*What is required*: Line by line, the data below should be set down unchanged, with images excluded.
---------- Data for review
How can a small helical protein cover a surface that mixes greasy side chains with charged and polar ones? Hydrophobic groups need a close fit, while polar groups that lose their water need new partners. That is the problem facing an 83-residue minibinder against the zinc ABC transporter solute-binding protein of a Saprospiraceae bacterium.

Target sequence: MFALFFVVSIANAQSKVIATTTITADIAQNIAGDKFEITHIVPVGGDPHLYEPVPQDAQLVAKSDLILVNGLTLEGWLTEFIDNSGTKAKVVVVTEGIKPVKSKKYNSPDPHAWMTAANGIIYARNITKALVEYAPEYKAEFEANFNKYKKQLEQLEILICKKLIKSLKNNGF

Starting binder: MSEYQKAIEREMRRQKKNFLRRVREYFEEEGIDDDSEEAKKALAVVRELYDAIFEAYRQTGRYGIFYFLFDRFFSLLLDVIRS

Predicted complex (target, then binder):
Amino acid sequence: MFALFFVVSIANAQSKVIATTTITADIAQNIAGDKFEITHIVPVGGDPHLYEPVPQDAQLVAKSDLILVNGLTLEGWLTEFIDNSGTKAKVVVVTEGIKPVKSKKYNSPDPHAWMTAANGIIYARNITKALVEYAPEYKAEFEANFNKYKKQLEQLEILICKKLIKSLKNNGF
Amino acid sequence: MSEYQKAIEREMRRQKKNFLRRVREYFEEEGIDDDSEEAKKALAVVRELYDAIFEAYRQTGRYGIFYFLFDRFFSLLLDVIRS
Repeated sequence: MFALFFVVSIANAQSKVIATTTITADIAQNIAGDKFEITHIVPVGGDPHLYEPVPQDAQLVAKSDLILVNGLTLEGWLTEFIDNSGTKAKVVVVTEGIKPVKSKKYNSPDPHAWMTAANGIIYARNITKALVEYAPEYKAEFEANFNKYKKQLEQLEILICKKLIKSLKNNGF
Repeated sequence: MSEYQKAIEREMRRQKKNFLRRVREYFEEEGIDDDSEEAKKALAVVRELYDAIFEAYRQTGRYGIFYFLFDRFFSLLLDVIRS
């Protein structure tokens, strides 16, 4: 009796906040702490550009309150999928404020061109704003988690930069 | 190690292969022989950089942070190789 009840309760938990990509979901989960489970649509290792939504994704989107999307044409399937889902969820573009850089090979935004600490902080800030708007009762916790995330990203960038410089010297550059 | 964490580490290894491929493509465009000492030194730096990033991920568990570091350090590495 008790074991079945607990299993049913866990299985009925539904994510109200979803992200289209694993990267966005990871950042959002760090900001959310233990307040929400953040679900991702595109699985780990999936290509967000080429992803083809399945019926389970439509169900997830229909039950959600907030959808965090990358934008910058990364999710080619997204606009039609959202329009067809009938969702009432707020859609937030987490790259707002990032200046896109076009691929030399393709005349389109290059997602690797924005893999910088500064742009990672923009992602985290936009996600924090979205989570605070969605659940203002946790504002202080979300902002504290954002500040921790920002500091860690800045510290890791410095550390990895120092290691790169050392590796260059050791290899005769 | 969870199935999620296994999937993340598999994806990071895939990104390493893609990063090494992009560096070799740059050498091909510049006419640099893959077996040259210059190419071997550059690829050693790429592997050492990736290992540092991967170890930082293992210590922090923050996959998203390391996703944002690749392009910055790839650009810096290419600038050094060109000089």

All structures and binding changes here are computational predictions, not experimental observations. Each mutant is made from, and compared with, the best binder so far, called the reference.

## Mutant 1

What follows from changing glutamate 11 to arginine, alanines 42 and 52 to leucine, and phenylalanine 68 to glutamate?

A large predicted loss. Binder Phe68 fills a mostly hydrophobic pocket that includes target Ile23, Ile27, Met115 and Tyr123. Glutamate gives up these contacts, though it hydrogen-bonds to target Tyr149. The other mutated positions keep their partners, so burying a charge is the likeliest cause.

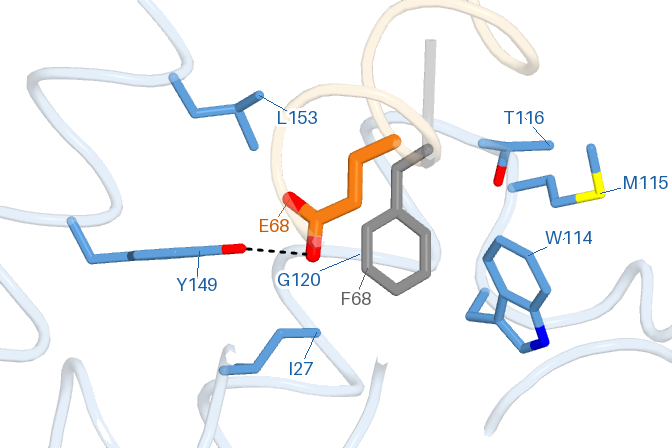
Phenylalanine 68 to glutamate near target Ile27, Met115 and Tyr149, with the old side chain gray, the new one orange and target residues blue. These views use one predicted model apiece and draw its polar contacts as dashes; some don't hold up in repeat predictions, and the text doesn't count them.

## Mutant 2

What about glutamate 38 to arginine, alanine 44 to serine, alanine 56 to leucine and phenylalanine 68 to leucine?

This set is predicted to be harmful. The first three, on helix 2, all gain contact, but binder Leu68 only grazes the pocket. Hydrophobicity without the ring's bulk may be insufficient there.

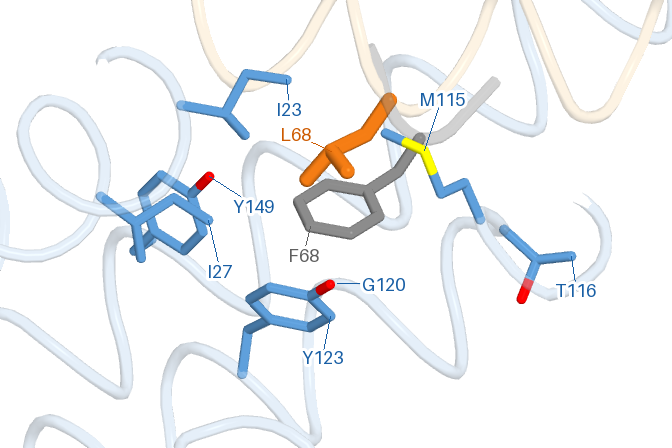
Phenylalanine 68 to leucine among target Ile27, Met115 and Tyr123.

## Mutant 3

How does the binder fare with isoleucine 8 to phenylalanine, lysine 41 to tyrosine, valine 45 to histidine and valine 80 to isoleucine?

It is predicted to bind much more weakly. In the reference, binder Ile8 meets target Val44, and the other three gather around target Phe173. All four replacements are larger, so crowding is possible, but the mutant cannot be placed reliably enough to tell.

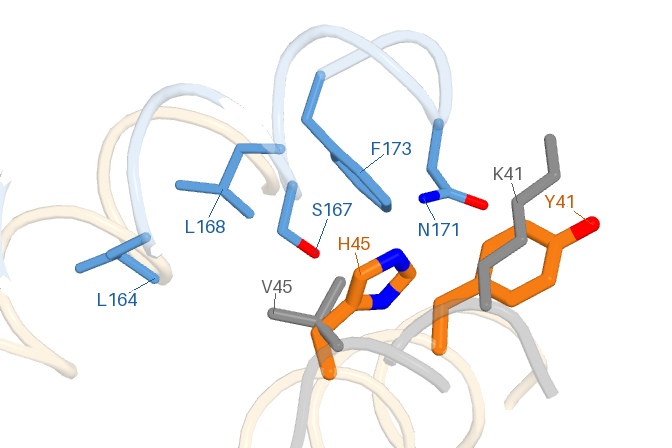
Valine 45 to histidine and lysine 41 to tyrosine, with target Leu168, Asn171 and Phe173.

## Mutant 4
--------------------
*Solved problem*:
How can a small helical protein cover a surface that mixes greasy side chains with charged and polar ones? Hydrophobic groups need a close fit, while polar groups that lose their water need new partners. That is the problem facing an 83-residue minibinder against the zinc ABC transporter solute-binding protein of a Saprospiraceae bacterium.

Target sequence: MFALFFVVSIANAQSKVIATTTITADIAQNIAGDKFEITHIVPVGGDPHLYEPVPQDAQLVAKSDLILVNGLTLEGWLTEFIDNSGTKAKVVVVTEGIKPVKSKKYNSPDPHAWMTAANGIIYARNITKALVEYAPEYKAEFEANFNKYKKQLEQLEILICKKLIKSLKNNGF

Starting binder: MSEYQKAIEREMRRQKKNFLRRVREYFEEEGIDDDSEEAKKALAVVRELYDAIFEAYRQTGRYGIFYFLFDRFFSLLLDVIRS

Predicted complex (target, then binder):
Amino acid sequence: MFALFFVVSIANAQSKVIATTTITADIAQNIAGDKFEITHIVPVGGDPHLYEPVPQDAQLVAKSDLILVNGLTLEGWLTEFIDNSGTKAKVVVVTEGIKPVKSKKYNSPDPHAWMTAANGIIYARNITKALVEYAPEYKAEFEANFNKYKKQLEQLEILICKKLIKSLKNNGF
Amino acid sequence: MSEYQKAIEREMRRQKKNFLRRVREYFEEEGIDDDSEEAKKALAVVRELYDAIFEAYRQTGRYGIFYFLFDRFFSLLLDVIRS
Repeated sequence: MFALFFVVSIANAQSKVIATTTITADIAQNIAGDKFEITHIVPVGGDPHLYEPVPQDAQLVAKSDLILVNGLTLEGWLTEFIDNSGTKAKVVVVTEGIKPVKSKKYNSPDPHAWMTAANGIIYARNITKALVEYAPEYKAEFEANFNKYKKQLEQLEILICKKLIKSLKNNGF
Repeated sequence: MSEYQKAIEREMRRQKKNFLRRVREYFEEEGIDDDSEEAKKALAVVRELYDAIFEAYRQTGRYGIFYFLFDRFFSLLLDVIRS
């Protein structure tokens, strides 16, 4: 009796906040702490550009309150999928404020061109704003988690930069 | 190690292969022989950089942070190789 009840309760938990990509979901989960489970649509290792939504994704989107999307044409399937889902969820573009850089090979935004600490902080800030708007009762916790995330990203960038410089010297550059 | 964490580490290894491929493509465009000492030194730096990033991920568990570091350090590495 008790074991079945607990299993049913866990299985009925539904994510109200979803992200289209694993990267966005990871950042959002760090900001959310233990307040929400953040679900991702595109699985780990999936290509967000080429992803083809399945019926389970439509169900997830229909039950959600907030959808965090990358934008910058990364999710080619997204606009039609959202329009067809009938969702009432707020859609937030987490790259707002990032200046896109076009691929030399393709005349389109290059997602690797924005893999910088500064742009990672923009992602985290936009996600924090979205989570605070969605659940203002946790504002202080979300902002504290954002500040921790920002500091860690800045510290890791410095550390990895120092290691790169050392590796260059050791290899005769 | 969870199935999620296994999937993340598999994806990071895939990104390493893609990063090494992009560096070799740059050498091909510049006419640099893959077996040259210059190419071997550059690829050693790429592997050492990736290992540092991967170890930082293992210590922090923050996959998203390391996703944002690749392009910055790839650009810096290419600038050094060109000089």

All structures and binding changes here are computational predictions, not experimental observations. Each mutant is made from, and compared with, the best binder so far, called the reference.

## Mutant 1

What follows from changing glutamate 11 to arginine, alanines 42 and 52 to leucine, and phenylalanine 68 to glutamate?

A large predicted loss. Binder Phe68 fills a mostly hydrophobic pocket that includes target Ile23, Ile27, Met115 and Tyr123. Glutamate gives up these contacts, though it hydrogen-bonds to target Tyr149. The other mutated positions keep their partners, so burying a charge is the likeliest cause.

Phenylalanine 68 to glutamate near target Ile27, Met115 and Tyr149, with the old side chain gray, the new one orange and target residues blue. These views use one predicted model apiece and draw its polar contacts as dashes; some don't hold up in repeat predictions, and the text doesn't count them.

## Mutant 2

What about glutamate 38 to arginine, alanine 44 to serine, alanine 56 to leucine and phenylalanine 68 to leucine?

This set is predicted to be harmful. The first three, on helix 2, all gain contact, but binder Leu68 only grazes the pocket. Hydrophobicity without the ring's bulk may be insufficient there.

Phenylalanine 68 to leucine among target Ile27, Met115 and Tyr123.

## Mutant 3

How does the binder fare with isoleucine 8 to phenylalanine, lysine 41 to tyrosine, valine 45 to histidine and valine 80 to isoleucine?

It is predicted to bind much more weakly. In the reference, binder Ile8 meets target Val44, and the other three gather around target Phe173. All four replacements are larger, so crowding is possible, but the mutant cannot be placed reliably enough to tell.

Valine 45 to histidine and lysine 41 to tyrosine, with target Leu168, Asn171 and Phe173.

## Mutant 4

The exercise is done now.